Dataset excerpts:
•••

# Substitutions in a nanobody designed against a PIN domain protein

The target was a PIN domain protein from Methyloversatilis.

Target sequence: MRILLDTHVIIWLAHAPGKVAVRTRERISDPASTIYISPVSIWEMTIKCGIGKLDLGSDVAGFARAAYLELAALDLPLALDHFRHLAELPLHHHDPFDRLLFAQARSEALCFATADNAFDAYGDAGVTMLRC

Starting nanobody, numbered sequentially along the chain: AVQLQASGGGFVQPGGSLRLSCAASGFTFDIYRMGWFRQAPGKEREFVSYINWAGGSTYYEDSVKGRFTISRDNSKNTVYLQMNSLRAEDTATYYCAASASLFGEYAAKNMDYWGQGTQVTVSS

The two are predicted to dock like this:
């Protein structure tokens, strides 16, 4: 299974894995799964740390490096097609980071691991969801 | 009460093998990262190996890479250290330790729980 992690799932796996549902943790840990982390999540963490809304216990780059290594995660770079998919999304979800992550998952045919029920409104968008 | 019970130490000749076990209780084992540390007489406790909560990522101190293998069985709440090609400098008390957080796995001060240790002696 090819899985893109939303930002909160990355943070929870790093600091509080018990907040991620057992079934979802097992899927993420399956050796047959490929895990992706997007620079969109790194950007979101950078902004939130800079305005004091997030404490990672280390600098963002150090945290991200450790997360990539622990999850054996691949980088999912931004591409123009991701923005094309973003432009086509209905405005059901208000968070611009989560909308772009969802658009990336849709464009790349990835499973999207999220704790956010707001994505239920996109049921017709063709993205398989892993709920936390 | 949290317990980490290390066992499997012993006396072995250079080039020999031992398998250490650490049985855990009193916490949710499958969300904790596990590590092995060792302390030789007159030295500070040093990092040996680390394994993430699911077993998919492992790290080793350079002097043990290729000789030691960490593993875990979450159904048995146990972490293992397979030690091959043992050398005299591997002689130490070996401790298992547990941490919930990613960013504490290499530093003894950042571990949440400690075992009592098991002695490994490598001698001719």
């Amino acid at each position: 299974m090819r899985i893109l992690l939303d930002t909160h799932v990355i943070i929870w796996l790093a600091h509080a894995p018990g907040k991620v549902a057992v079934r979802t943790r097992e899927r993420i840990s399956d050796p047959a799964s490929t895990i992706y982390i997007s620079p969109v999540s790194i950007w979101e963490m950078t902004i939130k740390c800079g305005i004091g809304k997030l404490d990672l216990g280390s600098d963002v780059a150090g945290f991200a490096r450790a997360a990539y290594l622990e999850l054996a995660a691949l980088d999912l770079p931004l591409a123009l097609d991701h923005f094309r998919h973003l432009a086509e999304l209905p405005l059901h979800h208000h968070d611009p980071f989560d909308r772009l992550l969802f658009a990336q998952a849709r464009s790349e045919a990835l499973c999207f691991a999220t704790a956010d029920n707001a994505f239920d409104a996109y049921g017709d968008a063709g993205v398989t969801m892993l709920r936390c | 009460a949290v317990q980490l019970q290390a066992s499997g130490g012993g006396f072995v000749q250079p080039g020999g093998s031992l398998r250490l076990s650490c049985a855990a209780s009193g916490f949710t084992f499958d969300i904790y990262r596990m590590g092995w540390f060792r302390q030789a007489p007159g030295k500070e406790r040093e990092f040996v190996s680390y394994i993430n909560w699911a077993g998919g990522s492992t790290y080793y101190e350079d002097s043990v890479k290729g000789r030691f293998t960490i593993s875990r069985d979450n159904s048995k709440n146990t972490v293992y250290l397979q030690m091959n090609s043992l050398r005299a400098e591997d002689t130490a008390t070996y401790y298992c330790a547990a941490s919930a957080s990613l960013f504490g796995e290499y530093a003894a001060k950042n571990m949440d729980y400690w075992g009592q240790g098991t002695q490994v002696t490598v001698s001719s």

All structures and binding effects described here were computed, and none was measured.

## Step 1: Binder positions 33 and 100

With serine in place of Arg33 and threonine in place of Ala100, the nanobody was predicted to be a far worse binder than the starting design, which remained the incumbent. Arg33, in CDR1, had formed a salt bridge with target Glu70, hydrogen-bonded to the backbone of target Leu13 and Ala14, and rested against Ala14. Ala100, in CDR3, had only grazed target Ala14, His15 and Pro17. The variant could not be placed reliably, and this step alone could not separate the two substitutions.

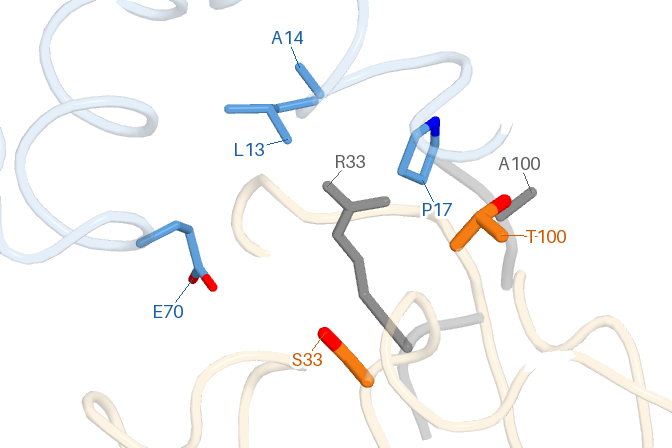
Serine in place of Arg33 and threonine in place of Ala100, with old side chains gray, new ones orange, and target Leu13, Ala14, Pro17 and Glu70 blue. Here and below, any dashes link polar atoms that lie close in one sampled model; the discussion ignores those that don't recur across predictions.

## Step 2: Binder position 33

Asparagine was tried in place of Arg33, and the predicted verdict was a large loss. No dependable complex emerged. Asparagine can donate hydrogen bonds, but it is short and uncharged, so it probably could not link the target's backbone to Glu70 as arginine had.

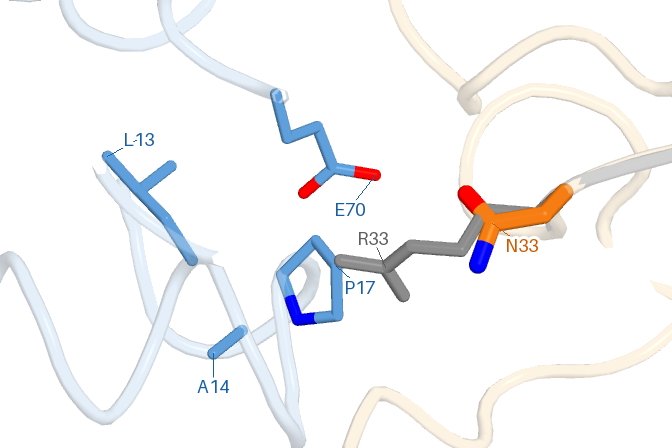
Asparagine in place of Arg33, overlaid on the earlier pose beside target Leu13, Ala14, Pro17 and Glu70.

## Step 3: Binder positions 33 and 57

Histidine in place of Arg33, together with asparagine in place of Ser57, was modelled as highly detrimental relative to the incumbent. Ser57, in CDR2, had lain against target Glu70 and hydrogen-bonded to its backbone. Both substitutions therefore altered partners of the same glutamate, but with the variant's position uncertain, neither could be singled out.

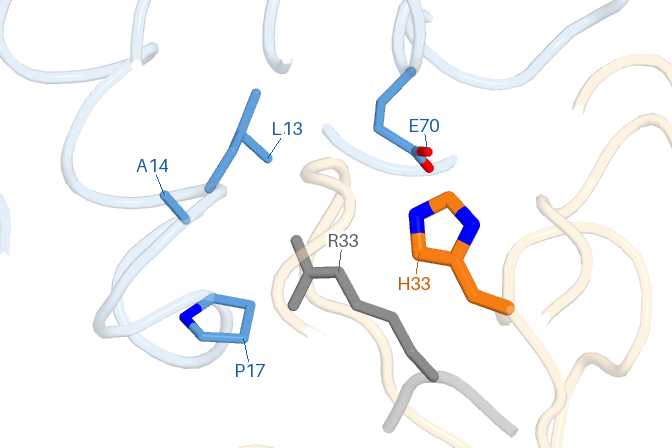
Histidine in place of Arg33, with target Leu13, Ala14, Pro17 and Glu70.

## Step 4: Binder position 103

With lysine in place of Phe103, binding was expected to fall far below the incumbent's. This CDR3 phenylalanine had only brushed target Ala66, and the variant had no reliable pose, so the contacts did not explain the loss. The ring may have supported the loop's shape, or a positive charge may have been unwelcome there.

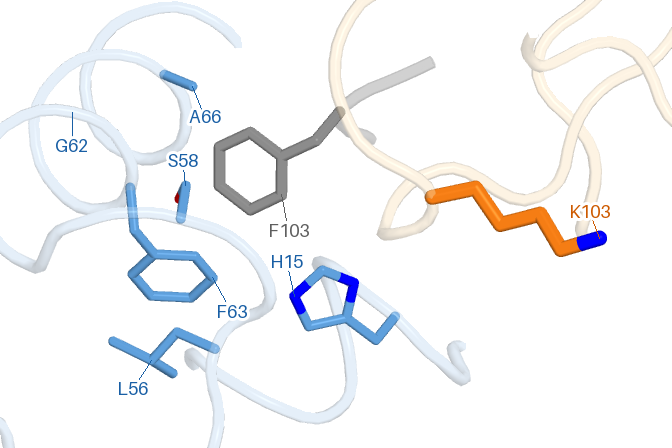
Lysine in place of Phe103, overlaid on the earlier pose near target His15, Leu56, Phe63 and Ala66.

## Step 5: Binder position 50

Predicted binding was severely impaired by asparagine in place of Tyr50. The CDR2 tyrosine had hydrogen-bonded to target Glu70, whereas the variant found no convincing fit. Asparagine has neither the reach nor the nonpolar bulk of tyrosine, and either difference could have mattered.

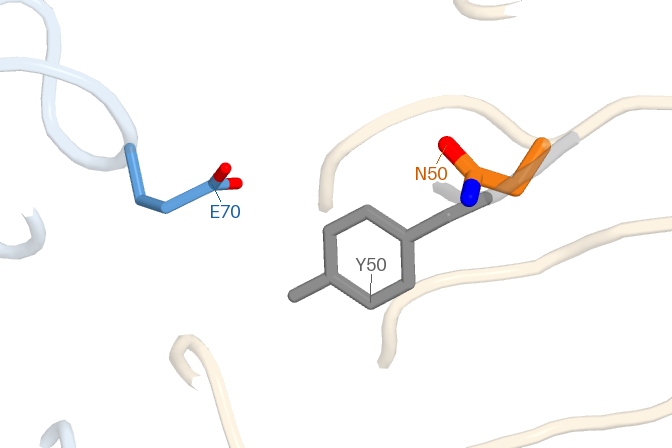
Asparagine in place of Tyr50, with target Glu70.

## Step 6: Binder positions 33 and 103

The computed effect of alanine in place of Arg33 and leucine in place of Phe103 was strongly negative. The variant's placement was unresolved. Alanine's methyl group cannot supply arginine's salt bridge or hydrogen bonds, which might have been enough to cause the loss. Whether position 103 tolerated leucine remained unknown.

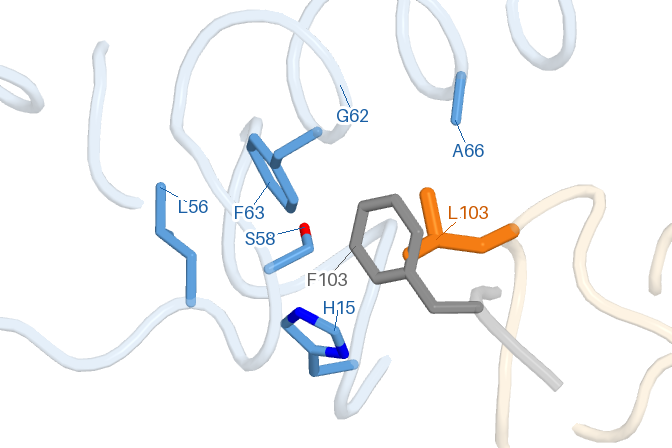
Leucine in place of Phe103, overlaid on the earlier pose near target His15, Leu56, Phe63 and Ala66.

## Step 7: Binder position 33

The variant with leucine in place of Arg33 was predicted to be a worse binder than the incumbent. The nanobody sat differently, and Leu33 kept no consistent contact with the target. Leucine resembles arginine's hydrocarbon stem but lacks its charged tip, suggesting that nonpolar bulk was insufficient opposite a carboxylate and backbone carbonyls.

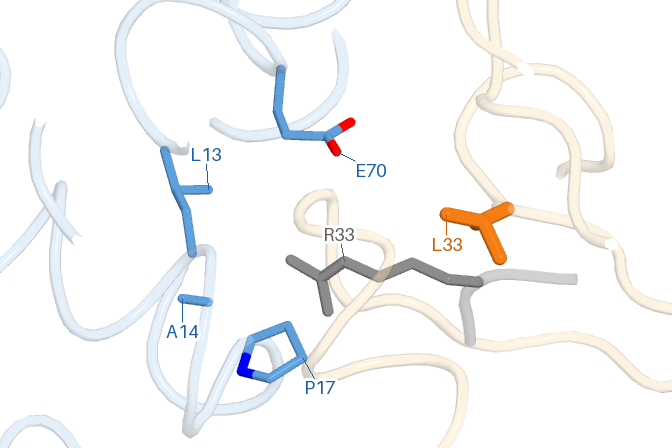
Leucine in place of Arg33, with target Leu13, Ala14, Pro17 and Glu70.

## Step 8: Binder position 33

•••

Prompt: Copy these entries precisely and drop any picture.

Solution below:
# Substitutions in a nanobody designed against a PIN domain protein

The target was a PIN domain protein from Methyloversatilis.

Target sequence: MRILLDTHVIIWLAHAPGKVAVRTRERISDPASTIYISPVSIWEMTIKCGIGKLDLGSDVAGFARAAYLELAALDLPLALDHFRHLAELPLHHHDPFDRLLFAQARSEALCFATADNAFDAYGDAGVTMLRC

Starting nanobody, numbered sequentially along the chain: AVQLQASGGGFVQPGGSLRLSCAASGFTFDIYRMGWFRQAPGKEREFVSYINWAGGSTYYEDSVKGRFTISRDNSKNTVYLQMNSLRAEDTATYYCAASASLFGEYAAKNMDYWGQGTQVTVSS

The two are predicted to dock like this:
């Protein structure tokens, strides 16, 4: 299974894995799964740390490096097609980071691991969801 | 009460093998990262190996890479250290330790729980 992690799932796996549902943790840990982390999540963490809304216990780059290594995660770079998919999304979800992550998952045919029920409104968008 | 019970130490000749076990209780084992540390007489406790909560990522101190293998069985709440090609400098008390957080796995001060240790002696 090819899985893109939303930002909160990355943070929870790093600091509080018990907040991620057992079934979802097992899927993420399956050796047959490929895990992706997007620079969109790194950007979101950078902004939130800079305005004091997030404490990672280390600098963002150090945290991200450790997360990539622990999850054996691949980088999912931004591409123009991701923005094309973003432009086509209905405005059901208000968070611009989560909308772009969802658009990336849709464009790349990835499973999207999220704790956010707001994505239920996109049921017709063709993205398989892993709920936390 | 949290317990980490290390066992499997012993006396072995250079080039020999031992398998250490650490049985855990009193916490949710499958969300904790596990590590092995060792302390030789007159030295500070040093990092040996680390394994993430699911077993998919492992790290080793350079002097043990290729000789030691960490593993875990979450159904048995146990972490293992397979030690091959043992050398005299591997002689130490070996401790298992547990941490919930990613960013504490290499530093003894950042571990949440400690075992009592098991002695490994490598001698001719």
């Amino acid at each position: 299974m090819r899985i893109l992690l939303d930002t909160h799932v990355i943070i929870w796996l790093a600091h509080a894995p018990g907040k991620v549902a057992v079934r979802t943790r097992e899927r993420i840990s399956d050796p047959a799964s490929t895990i992706y982390i997007s620079p969109v999540s790194i950007w979101e963490m950078t902004i939130k740390c800079g305005i004091g809304k997030l404490d990672l216990g280390s600098d963002v780059a150090g945290f991200a490096r450790a997360a990539y290594l622990e999850l054996a995660a691949l980088d999912l770079p931004l591409a123009l097609d991701h923005f094309r998919h973003l432009a086509e999304l209905p405005l059901h979800h208000h968070d611009p980071f989560d909308r772009l992550l969802f658009a990336q998952a849709r464009s790349e045919a990835l499973c999207f691991a999220t704790a956010d029920n707001a994505f239920d409104a996109y049921g017709d968008a063709g993205v398989t969801m892993l709920r936390c | 009460a949290v317990q980490l019970q290390a066992s499997g130490g012993g006396f072995v000749q250079p080039g020999g093998s031992l398998r250490l076990s650490c049985a855990a209780s009193g916490f949710t084992f499958d969300i904790y990262r596990m590590g092995w540390f060792r302390q030789a007489p007159g030295k500070e406790r040093e990092f040996v190996s680390y394994i993430n909560w699911a077993g998919g990522s492992t790290y080793y101190e350079d002097s043990v890479k290729g000789r030691f293998t960490i593993s875990r069985d979450n159904s048995k709440n146990t972490v293992y250290l397979q030690m091959n090609s043992l050398r005299a400098e591997d002689t130490a008390t070996y401790y298992c330790a547990a941490s919930a957080s990613l960013f504490g796995e290499y530093a003894a001060k950042n571990m949440d729980y400690w075992g009592q240790g098991t002695q490994v002696t490598v001698s001719s």

All structures and binding effects described here were computed, and none was measured.

## Step 1: Binder positions 33 and 100

With serine in place of Arg33 and threonine in place of Ala100, the nanobody was predicted to be a far worse binder than the starting design, which remained the incumbent. Arg33, in CDR1, had formed a salt bridge with target Glu70, hydrogen-bonded to the backbone of target Leu13 and Ala14, and rested against Ala14. Ala100, in CDR3, had only grazed target Ala14, His15 and Pro17. The variant could not be placed reliably, and this step alone could not separate the two substitutions.

Serine in place of Arg33 and threonine in place of Ala100, with old side chains gray, new ones orange, and target Leu13, Ala14, Pro17 and Glu70 blue. Here and below, any dashes link polar atoms that lie close in one sampled model; the discussion ignores those that don't recur across predictions.

## Step 2: Binder position 33

Asparagine was tried in place of Arg33, and the predicted verdict was a large loss. No dependable complex emerged. Asparagine can donate hydrogen bonds, but it is short and uncharged, so it probably could not link the target's backbone to Glu70 as arginine had.

Asparagine in place of Arg33, overlaid on the earlier pose beside target Leu13, Ala14, Pro17 and Glu70.

## Step 3: Binder positions 33 and 57

Histidine in place of Arg33, together with asparagine in place of Ser57, was modelled as highly detrimental relative to the incumbent. Ser57, in CDR2, had lain against target Glu70 and hydrogen-bonded to its backbone. Both substitutions therefore altered partners of the same glutamate, but with the variant's position uncertain, neither could be singled out.

Histidine in place of Arg33, with target Leu13, Ala14, Pro17 and Glu70.

## Step 4: Binder position 103

With lysine in place of Phe103, binding was expected to fall far below the incumbent's. This CDR3 phenylalanine had only brushed target Ala66, and the variant had no reliable pose, so the contacts did not explain the loss. The ring may have supported the loop's shape, or a positive charge may have been unwelcome there.

Lysine in place of Phe103, overlaid on the earlier pose near target His15, Leu56, Phe63 and Ala66.

## Step 5: Binder position 50

Predicted binding was severely impaired by asparagine in place of Tyr50. The CDR2 tyrosine had hydrogen-bonded to target Glu70, whereas the variant found no convincing fit. Asparagine has neither the reach nor the nonpolar bulk of tyrosine, and either difference could have mattered.

Asparagine in place of Tyr50, with target Glu70.

## Step 6: Binder positions 33 and 103

The computed effect of alanine in place of Arg33 and leucine in place of Phe103 was strongly negative. The variant's placement was unresolved. Alanine's methyl group cannot supply arginine's salt bridge or hydrogen bonds, which might have been enough to cause the loss. Whether position 103 tolerated leucine remained unknown.

Leucine in place of Phe103, overlaid on the earlier pose near target His15, Leu56, Phe63 and Ala66.

## Step 7: Binder position 33

The variant with leucine in place of Arg33 was predicted to be a worse binder than the incumbent. The nanobody sat differently, and Leu33 kept no consistent contact with the target. Leucine resembles arginine's hydrocarbon stem but lacks its charged tip, suggesting that nonpolar bulk was insufficient opposite a carboxylate and backbone carbonyls.

Leucine in place of Arg33, with target Leu13, Ala14, Pro17 and Glu70.

## Step 8: Binder position 33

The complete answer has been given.